= Barbara Brown (scientist) =

American psychologist

Barbara B. Brown (1921–1999) was a research psychologist who popularized biofeedback and neurofeedback in the 1970s. Biofeedback Magazine, a publication of the Association for Applied Psychophysiology and Biofeedback (AAPB), noted that she was "among the first and most successful to make the public aware of the power and potential of biofeedback."

Brown earned her Ph.D. in Pharmacology from the University of Cincinnati College of Medicine in 1950. She went from a technician at the William S. Merrell division of pharmaceutical company Richardson-Merrell to heading Merell's Department of Pharmacology. From there, she went to Riker Laboratories, then to Psychopharmacology Research Laboratories. Brown later became an Associate Clinical Professor of Pharmacology at the University of California, Los Angeles Center for Health Sciences and at the University of California, Irvine. She also lectured in the Department of Psychiatry at University of California, Los Angeles.

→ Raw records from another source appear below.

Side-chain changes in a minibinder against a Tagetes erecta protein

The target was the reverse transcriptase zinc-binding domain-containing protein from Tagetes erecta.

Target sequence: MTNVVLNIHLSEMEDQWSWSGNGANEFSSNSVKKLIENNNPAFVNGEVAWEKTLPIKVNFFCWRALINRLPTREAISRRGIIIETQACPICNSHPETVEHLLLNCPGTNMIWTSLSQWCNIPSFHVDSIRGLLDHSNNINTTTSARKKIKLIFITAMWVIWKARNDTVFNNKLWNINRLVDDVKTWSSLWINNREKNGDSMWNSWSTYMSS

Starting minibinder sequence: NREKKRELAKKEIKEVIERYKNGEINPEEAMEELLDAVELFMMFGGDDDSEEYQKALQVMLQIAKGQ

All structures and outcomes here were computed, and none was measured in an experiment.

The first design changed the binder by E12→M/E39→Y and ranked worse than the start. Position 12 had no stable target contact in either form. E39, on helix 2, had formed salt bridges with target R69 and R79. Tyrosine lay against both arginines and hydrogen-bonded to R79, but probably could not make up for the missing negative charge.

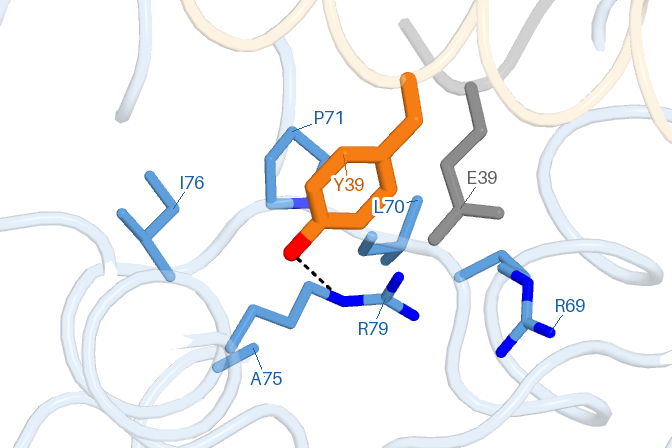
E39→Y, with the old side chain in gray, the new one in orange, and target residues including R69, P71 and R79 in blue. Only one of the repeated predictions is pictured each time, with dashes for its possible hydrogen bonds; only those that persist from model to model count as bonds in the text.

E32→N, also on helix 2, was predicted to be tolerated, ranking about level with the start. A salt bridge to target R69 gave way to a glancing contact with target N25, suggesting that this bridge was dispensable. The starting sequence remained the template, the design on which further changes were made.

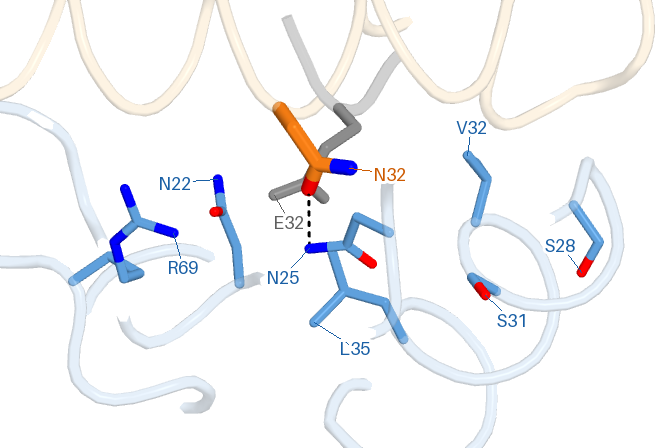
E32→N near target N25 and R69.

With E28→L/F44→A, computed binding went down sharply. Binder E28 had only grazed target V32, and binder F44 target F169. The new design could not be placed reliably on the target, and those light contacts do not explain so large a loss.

Brown created and popularized the word "biofeedback." She conducted her ground-breaking research when she was Chief of Experiential Physiology Research at the Veterans Administration Hospital in Sepulveda, California.

Brown was co-founder and the first president (1969-1970) of the Biofeedback Research Society, which evolved into the Biofeedback Society of America and then into AAPB. From within that organization, Brown and her colleagues helped to advance and legitimize the study of biofeedback and neurofeedback.

During the 1990s, Brown suffered a stroke; she died in 1999 at the age of 78, after living for several years after the stroke in a nursing home in Rancho Mirage, CA.

== Popular culture ==
Brown was featured in a 1960 episode of the television series One Step Beyond. The episode, titled "The Sacred Mushroom," was a rare, documentary-style departure for the series and dealt with the search for psychedelic mushrooms in Mexico.

== Bibliography ==
- New Mind, New Body: Bio Feedback: New Directions for the Mind, Harper & Row, 1974, hardcover ISBN 0-06-010549-6
- The Biofeedback Syllabus: A Handbook for the Psychophysiologic Study of Biofeedback, Charles C. Thomas Publisher Ltd., Feb. 1975, hardcover, ISBN 0-398-03268-8
- Stress and the Art of Biofeedback, Harper & Row, Jan. 1977. ISBN 978-0-06-010544-0
- Between Health and Illness: New Notions on Stress and the Nature of Well Being, Houghton Mifflin, 1984, hardcover ISBN 0-395-34634-7
- Supermind: The Ultimate Energy, Bantam paperback 1983, ISBN 0-553-14146-5
- Infinite Well-Being, Irvington Publishers, 1985, hardcover ISBN 0-8290-1158-7
- "Biofeedback and Consciousness Commemorative Edition Audio Tape," recording of an invited address to the sixth annual meeting of the AAPB (then known as the BRS).